I've been reading Proust and just finished a lengthy and wonderfully hyperbolic 
analogy where the narrator compares an wierd event in a crowded restaurant 
involving an agile soldier who prances along the top of a continuous row of 
 banquettes to a sculpted Greek frieze on the Parthenon.   Proust describes a 
 ludicrous event and turns it into a graceful and noble dance, worthy of gods 
and awe.  It's hyperbole but it also underscores the grace of the soldier who 
prances along a very narrow ledge as if he was carved in marble on a shallow 
long frieze.  

wc 



________________________________
From: "[email protected]" <[email protected]>
To: [email protected]
Sent: Wed, January 16, 2013 11:21:04 PM
Subject: Re: Art is money

William, you're the guy who champions anything at all as "like" anything
else, "anything at all as a "metaphore".   For you now to declare that you
can't tolerate the comparison of parlor or meeting-hall conflicts to
"battlefields" feels dismayingly disingenuous.
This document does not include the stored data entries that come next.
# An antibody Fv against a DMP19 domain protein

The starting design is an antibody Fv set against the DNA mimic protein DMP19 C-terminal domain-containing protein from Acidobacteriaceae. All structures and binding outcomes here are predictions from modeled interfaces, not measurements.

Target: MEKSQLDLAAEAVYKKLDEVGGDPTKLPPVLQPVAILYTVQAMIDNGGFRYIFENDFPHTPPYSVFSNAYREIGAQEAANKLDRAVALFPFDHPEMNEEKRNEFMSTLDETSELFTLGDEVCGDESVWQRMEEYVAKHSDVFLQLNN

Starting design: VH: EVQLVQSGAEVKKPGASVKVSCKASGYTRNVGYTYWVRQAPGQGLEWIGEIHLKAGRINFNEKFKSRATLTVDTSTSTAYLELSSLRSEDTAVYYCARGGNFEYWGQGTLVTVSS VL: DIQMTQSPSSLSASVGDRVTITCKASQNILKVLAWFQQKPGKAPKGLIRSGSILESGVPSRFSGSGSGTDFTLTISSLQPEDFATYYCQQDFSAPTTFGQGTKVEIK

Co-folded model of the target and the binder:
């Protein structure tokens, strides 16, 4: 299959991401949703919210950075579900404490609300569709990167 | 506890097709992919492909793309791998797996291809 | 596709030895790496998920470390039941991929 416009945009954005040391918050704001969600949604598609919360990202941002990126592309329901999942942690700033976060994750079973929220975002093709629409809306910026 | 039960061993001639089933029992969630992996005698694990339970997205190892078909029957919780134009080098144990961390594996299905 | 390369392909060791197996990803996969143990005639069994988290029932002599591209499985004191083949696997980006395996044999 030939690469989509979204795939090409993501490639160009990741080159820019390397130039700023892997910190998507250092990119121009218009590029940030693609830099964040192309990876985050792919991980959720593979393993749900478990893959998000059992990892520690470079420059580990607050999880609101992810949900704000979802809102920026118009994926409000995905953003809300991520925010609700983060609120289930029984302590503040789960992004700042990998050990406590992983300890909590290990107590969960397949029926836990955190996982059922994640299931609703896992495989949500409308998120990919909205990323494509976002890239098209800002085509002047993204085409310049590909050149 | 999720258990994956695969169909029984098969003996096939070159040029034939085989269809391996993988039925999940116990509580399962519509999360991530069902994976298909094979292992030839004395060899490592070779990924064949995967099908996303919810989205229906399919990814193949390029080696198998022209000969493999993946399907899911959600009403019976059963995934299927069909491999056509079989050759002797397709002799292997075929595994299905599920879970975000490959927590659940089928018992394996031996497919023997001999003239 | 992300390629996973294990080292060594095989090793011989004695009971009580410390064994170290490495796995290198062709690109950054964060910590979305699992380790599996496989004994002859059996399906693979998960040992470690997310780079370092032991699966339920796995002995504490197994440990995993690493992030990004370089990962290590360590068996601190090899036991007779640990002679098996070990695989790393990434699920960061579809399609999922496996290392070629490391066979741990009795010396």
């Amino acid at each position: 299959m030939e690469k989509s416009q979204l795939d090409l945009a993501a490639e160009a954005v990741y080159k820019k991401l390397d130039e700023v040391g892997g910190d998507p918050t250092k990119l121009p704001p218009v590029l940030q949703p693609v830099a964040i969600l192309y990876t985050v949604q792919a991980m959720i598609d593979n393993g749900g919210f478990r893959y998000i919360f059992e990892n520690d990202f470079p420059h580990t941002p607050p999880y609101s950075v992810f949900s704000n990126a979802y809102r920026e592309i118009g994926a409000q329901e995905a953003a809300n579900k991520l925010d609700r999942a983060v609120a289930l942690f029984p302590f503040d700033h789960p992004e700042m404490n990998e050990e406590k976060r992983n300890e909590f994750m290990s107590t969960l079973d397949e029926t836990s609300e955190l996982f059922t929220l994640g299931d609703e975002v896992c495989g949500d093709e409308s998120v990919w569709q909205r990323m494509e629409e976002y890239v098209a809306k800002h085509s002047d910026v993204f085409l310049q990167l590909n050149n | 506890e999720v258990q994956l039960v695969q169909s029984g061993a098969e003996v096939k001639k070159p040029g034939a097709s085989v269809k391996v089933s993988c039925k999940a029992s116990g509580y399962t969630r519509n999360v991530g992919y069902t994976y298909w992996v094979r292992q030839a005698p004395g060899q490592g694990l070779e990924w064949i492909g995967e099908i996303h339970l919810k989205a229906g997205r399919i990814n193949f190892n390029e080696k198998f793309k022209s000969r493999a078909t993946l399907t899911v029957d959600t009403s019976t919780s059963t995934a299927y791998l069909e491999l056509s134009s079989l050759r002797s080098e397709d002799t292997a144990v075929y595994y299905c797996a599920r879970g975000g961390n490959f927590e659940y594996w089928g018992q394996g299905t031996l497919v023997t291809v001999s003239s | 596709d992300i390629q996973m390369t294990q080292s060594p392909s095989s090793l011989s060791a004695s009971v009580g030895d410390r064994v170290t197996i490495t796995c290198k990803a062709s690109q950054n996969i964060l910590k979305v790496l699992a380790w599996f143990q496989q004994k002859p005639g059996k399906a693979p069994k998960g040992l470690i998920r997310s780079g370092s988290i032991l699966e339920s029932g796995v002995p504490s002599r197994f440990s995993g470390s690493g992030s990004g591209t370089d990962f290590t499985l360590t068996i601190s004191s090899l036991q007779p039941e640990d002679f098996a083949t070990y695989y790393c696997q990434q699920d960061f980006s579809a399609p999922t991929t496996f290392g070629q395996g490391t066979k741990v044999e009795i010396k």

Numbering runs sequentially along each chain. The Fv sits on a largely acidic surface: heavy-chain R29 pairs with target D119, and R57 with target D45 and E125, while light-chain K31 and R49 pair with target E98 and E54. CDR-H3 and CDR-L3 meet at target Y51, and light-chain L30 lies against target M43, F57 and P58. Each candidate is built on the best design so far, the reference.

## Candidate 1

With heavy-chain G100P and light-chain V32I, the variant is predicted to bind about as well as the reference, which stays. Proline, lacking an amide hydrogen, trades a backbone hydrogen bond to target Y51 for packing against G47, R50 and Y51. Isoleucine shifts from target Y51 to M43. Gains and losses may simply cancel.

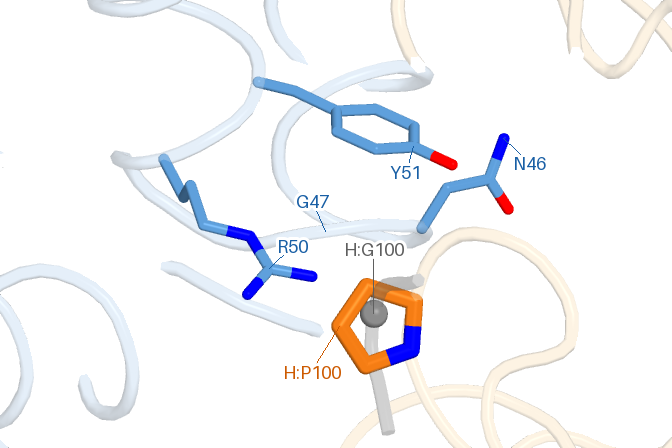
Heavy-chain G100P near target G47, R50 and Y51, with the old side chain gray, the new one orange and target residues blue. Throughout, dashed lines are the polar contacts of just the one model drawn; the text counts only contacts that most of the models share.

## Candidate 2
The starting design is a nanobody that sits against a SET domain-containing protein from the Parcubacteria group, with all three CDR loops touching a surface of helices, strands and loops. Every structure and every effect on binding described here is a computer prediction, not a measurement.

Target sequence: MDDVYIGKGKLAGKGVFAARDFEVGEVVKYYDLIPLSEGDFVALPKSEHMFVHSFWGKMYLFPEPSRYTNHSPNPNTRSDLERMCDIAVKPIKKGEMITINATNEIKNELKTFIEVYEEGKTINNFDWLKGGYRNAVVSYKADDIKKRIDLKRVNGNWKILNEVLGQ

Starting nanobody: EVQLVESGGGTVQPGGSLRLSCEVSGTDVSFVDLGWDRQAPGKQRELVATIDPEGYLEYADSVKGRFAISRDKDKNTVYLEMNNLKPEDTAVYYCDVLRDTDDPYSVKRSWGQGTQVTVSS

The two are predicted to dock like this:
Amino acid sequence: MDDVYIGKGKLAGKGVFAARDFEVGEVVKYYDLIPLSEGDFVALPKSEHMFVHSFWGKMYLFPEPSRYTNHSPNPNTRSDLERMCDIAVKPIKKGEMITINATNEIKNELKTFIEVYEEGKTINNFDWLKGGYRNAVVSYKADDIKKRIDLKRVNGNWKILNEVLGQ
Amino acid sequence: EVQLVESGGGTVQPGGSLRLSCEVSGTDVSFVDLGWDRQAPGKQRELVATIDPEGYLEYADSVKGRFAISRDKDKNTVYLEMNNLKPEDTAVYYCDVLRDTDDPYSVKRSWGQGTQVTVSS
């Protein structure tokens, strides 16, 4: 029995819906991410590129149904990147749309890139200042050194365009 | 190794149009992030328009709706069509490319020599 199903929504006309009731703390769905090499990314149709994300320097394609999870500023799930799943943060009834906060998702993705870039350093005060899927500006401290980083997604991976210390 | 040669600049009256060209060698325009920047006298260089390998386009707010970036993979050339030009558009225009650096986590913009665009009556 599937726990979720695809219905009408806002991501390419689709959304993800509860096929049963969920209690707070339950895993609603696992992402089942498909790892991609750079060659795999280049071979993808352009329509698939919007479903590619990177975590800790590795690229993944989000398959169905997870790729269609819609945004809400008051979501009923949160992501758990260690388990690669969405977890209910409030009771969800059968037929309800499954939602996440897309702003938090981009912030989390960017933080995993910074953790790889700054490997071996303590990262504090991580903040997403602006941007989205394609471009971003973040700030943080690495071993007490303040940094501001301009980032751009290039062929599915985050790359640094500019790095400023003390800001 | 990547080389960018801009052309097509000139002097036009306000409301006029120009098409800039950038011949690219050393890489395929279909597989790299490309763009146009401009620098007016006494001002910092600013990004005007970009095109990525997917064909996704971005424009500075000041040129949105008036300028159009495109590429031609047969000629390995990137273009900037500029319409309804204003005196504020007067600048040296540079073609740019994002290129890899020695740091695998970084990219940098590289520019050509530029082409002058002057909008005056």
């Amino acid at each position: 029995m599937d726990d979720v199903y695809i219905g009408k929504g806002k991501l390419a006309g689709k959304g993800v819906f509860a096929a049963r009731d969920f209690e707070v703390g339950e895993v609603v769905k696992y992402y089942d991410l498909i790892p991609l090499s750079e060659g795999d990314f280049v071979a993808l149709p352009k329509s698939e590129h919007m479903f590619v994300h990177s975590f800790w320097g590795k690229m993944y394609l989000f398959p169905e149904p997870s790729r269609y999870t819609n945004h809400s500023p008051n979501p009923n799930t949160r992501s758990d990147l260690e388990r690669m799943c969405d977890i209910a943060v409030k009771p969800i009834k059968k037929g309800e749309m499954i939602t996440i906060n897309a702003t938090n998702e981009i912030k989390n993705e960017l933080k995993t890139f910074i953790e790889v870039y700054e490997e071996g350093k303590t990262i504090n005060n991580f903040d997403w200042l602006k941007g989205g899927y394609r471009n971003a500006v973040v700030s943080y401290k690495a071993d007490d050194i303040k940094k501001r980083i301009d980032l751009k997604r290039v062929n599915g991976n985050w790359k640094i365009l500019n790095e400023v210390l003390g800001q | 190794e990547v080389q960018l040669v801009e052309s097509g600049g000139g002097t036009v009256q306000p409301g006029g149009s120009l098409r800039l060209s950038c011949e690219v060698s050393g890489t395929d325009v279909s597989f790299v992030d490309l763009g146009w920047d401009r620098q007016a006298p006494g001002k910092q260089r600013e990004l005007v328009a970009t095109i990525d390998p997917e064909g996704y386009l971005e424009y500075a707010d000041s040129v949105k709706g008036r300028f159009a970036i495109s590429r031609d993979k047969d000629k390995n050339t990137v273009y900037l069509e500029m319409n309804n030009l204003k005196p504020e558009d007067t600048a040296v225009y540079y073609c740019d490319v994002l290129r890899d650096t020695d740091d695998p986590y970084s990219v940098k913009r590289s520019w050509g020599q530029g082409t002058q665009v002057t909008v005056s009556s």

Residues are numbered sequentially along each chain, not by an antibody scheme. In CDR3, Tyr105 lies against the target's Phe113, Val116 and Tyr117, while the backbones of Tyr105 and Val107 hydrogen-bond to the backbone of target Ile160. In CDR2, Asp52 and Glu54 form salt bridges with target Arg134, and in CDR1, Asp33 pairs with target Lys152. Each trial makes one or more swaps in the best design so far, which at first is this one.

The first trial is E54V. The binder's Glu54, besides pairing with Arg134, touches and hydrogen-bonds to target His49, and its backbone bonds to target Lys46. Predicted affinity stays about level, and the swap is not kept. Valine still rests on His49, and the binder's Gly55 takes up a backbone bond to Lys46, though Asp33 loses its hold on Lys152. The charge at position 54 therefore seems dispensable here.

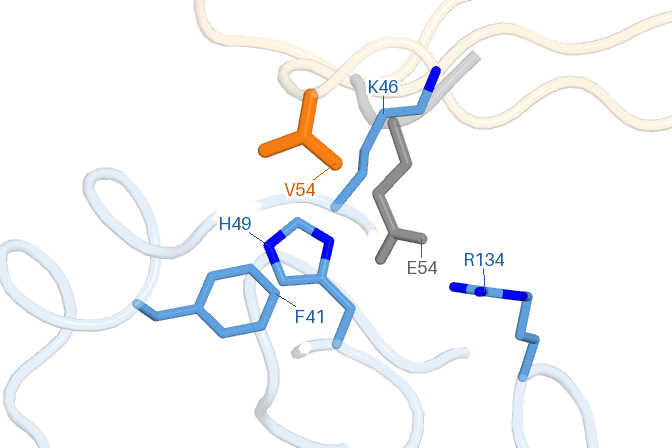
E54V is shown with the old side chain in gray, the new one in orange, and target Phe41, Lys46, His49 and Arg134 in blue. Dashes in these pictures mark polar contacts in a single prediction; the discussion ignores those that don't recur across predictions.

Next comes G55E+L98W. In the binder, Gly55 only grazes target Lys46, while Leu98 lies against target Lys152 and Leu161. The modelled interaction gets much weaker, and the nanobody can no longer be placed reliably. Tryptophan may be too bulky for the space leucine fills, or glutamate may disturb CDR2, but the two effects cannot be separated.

In a message dated 1/16/13 6:22:34 PM, [email protected] writes:


> As a longtime academic and administrator in a tier 1 research university,
> where
> real reputations are at stake for the merest of reasons, I know what
> lecture
> hall or conference room arguments are like and they cannot be equated with
> actual foxhole or battlefield life and death terror, usually random, which
> makes
> it all the more fearful.  It's hyperbole to compare any academic dispute
> with
> any real-world shooting battlefield. Period.